Mama opened her Latvian cookbook (see recipe above), and we measured, diced, minced, beat, mixed, kneaded. During the hour and a half when the dough had to rise, we had glasses of wine, merlot with plums and black cherries, and talked about what we would wear. I had just picked up my dress from the store that morning, but wasn't sure about jewelry. I'm not much for frill, and over the years had actually sold a lot of my jewelry, finding it of little use as I got more and more into a simpler lifestyle, now living on a 10-acre farm in southwest Michigan. Digging my hands into garden dirt left little use for rings and bracelets.
But oh my mama loves her jewels! Latvian amber especially. She brought out her collection and let me sort through to find something that would go well with my new dress. And I found it! A piece as if created for my dress, with tiny beads strung on rows of tiny chains, glittering blues and blacks. Perfect.

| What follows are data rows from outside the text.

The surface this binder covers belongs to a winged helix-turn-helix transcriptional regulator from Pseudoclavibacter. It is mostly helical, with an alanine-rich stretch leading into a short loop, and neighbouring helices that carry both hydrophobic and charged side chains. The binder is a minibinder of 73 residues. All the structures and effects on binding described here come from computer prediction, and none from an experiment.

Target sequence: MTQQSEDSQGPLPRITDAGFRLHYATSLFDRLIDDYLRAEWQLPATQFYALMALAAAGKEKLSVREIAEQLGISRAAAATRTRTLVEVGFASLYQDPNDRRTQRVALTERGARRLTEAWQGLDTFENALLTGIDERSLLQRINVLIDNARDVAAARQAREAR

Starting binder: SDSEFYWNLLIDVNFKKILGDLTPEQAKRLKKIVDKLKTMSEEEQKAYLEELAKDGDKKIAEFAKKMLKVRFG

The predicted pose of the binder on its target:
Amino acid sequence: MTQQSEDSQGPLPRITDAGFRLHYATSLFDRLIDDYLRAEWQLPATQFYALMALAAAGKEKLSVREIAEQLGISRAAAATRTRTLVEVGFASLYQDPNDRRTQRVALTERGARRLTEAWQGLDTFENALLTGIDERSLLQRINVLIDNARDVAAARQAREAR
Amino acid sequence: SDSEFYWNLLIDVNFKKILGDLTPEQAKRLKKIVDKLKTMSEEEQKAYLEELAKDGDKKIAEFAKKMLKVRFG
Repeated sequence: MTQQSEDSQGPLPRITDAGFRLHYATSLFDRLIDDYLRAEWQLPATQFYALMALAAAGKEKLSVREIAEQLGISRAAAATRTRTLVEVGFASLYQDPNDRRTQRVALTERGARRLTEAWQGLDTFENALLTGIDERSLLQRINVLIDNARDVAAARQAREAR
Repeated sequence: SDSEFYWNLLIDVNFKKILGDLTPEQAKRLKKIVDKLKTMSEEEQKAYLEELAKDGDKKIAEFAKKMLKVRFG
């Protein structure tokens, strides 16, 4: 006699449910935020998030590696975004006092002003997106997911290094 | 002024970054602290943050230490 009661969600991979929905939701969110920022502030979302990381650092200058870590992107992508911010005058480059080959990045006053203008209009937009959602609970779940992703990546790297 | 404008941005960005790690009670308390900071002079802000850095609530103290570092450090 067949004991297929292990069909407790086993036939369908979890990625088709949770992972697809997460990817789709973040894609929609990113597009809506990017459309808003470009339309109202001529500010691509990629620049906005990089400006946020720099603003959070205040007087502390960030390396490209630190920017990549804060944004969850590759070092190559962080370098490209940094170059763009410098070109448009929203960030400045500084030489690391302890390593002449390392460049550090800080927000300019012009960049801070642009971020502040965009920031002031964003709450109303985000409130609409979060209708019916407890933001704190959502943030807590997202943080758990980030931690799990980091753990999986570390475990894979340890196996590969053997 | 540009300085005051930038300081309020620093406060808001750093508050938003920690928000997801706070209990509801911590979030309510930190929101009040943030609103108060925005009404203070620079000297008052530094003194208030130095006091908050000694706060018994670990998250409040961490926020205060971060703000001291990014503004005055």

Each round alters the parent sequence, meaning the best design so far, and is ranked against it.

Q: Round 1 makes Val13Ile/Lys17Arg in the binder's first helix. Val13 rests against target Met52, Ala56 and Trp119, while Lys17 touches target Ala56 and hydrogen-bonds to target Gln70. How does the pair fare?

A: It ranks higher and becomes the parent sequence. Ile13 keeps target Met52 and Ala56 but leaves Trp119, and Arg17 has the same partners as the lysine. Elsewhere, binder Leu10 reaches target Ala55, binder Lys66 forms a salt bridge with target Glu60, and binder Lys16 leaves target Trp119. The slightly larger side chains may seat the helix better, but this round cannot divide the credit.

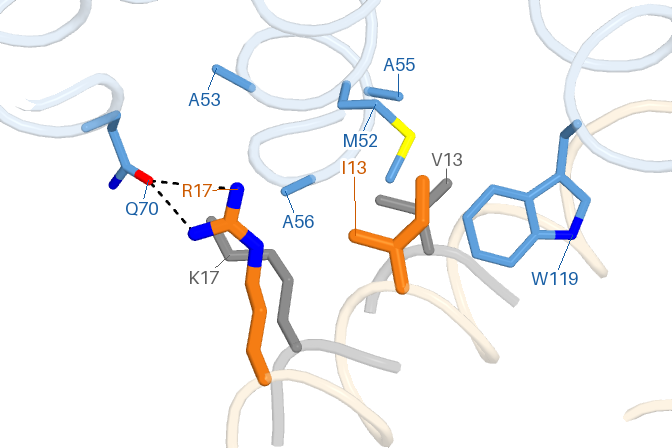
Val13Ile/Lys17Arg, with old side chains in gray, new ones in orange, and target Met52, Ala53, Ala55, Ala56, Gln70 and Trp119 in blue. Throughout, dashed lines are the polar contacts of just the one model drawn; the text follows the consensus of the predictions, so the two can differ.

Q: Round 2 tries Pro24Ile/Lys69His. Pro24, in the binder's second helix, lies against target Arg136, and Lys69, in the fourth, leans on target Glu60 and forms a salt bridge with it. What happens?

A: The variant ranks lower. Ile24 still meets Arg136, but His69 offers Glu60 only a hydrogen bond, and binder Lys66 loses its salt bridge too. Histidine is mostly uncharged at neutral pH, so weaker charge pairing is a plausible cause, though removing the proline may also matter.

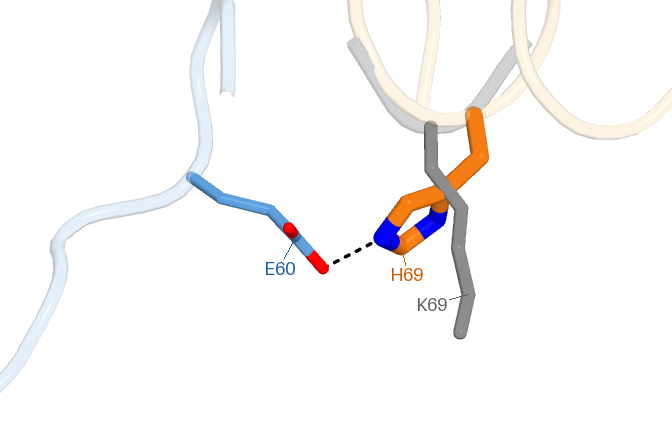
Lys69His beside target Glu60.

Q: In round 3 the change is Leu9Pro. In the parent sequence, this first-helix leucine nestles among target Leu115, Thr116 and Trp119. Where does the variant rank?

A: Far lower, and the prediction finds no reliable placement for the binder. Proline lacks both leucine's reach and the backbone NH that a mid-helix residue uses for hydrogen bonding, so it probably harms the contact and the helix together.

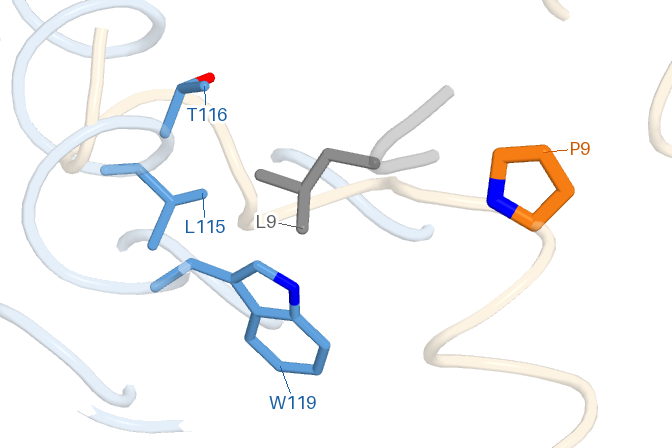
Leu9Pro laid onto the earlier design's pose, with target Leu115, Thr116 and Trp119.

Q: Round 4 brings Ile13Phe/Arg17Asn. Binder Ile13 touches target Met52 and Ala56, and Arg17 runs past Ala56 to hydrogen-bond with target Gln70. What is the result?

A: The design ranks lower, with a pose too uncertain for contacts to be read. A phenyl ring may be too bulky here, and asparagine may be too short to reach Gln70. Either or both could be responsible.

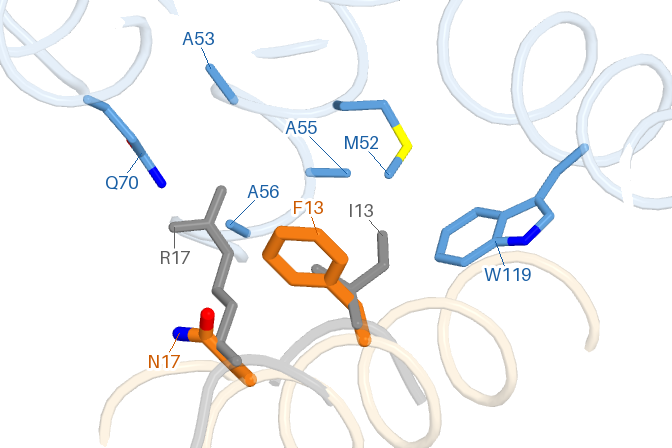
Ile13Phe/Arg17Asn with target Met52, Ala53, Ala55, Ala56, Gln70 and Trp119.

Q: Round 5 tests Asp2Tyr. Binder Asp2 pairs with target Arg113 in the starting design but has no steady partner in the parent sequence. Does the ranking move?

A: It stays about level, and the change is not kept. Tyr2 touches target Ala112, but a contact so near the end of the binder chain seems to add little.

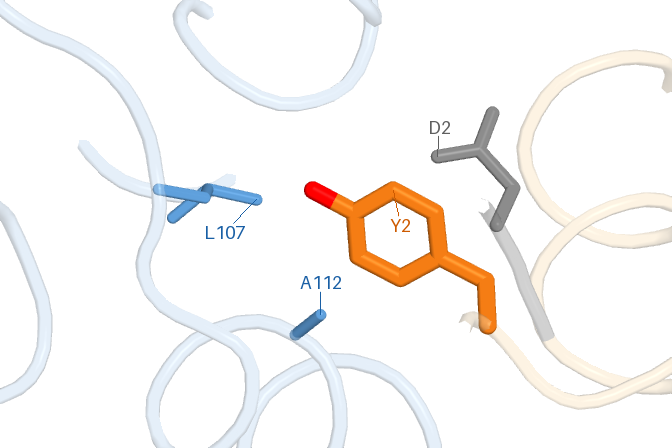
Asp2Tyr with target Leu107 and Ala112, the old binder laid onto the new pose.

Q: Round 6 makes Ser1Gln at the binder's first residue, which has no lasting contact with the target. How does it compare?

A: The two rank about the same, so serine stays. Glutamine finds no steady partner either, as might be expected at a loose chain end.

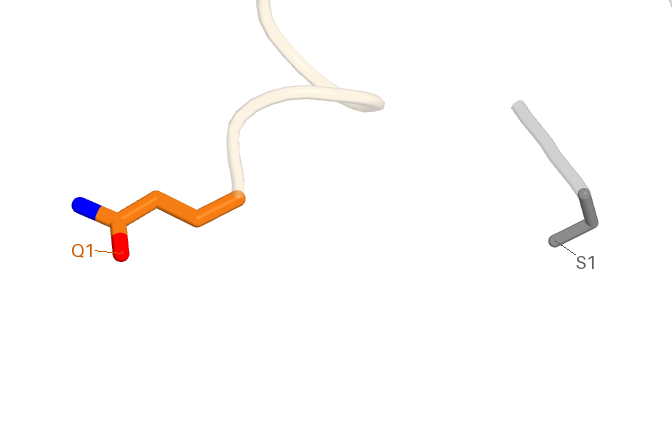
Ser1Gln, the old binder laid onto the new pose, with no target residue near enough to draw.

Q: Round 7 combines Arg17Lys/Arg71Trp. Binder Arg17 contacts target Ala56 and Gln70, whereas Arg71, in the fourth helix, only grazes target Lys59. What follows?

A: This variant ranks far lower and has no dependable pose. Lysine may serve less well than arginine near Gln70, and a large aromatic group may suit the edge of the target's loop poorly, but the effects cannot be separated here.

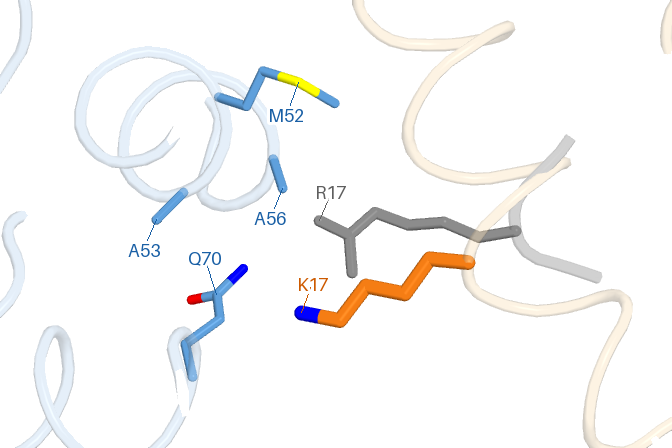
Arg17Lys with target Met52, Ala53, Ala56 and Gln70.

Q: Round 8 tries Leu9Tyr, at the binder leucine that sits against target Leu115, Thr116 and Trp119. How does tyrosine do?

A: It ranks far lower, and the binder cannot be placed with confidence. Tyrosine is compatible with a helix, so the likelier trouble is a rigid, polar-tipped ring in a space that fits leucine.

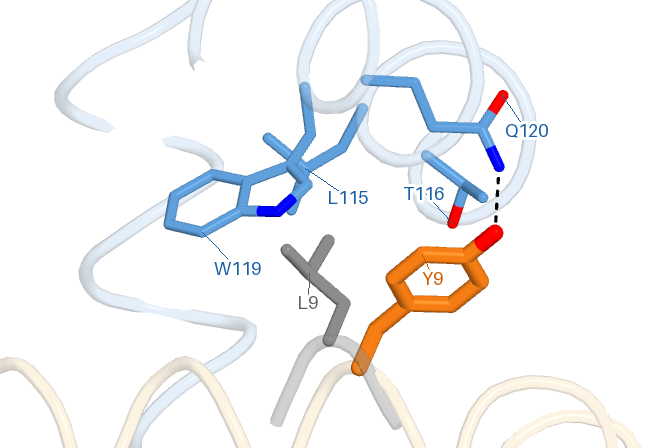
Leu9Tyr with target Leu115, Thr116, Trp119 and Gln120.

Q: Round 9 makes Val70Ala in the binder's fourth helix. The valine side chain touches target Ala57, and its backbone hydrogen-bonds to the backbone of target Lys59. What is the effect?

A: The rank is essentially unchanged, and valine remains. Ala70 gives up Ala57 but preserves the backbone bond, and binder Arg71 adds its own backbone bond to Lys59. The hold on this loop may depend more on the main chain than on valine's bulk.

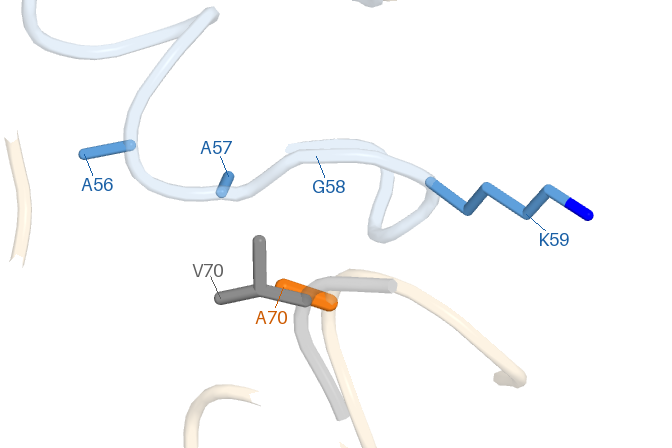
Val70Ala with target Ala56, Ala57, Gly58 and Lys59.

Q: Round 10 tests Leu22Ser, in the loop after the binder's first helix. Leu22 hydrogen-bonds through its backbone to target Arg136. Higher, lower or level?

Back to kneading. The dough had risen to double its size. I loved the feel of it. Years before, when time seemed less rushed, I used to bake my own bread, and kneading the dough lightly now with floured hands brought back memories of warm bread fresh from the oven. Surely nothing as delicious. I must get back to baking bread again ...
For all her wondering if she had the energy anymore to make and bake more than 100 pīrāgi, my mama got busy, rolling dough in her hands, flattening it out into neat little circles, spooning in filling, shaping crescents on the cookie sheet. I made rows beside hers, and I painted beaten egg with a small brush over each one.
Something about working in the kitchen together ... magic happens. We started cracking jokes, mama got flour all over her nose, the delicious pīrāgi came out golden from the oven, and our bowl filled with more and more of them. We had a few to spare, and we ate, sharing them with my father, who was a very willing taste-tester.
"I should make these more often," mama said, wiping flour off her nose and getting more on instead.
"Me, too," I popped another one in my mouth, steaming hot.
Food bonds. Shared meals, the trading of recipes, families sitting down together at a table. Every culture has its own favorite dishes, and with these dishes comes a history of families and nations.
I look forward to that moment of two families sitting down to one table and breaking bread together.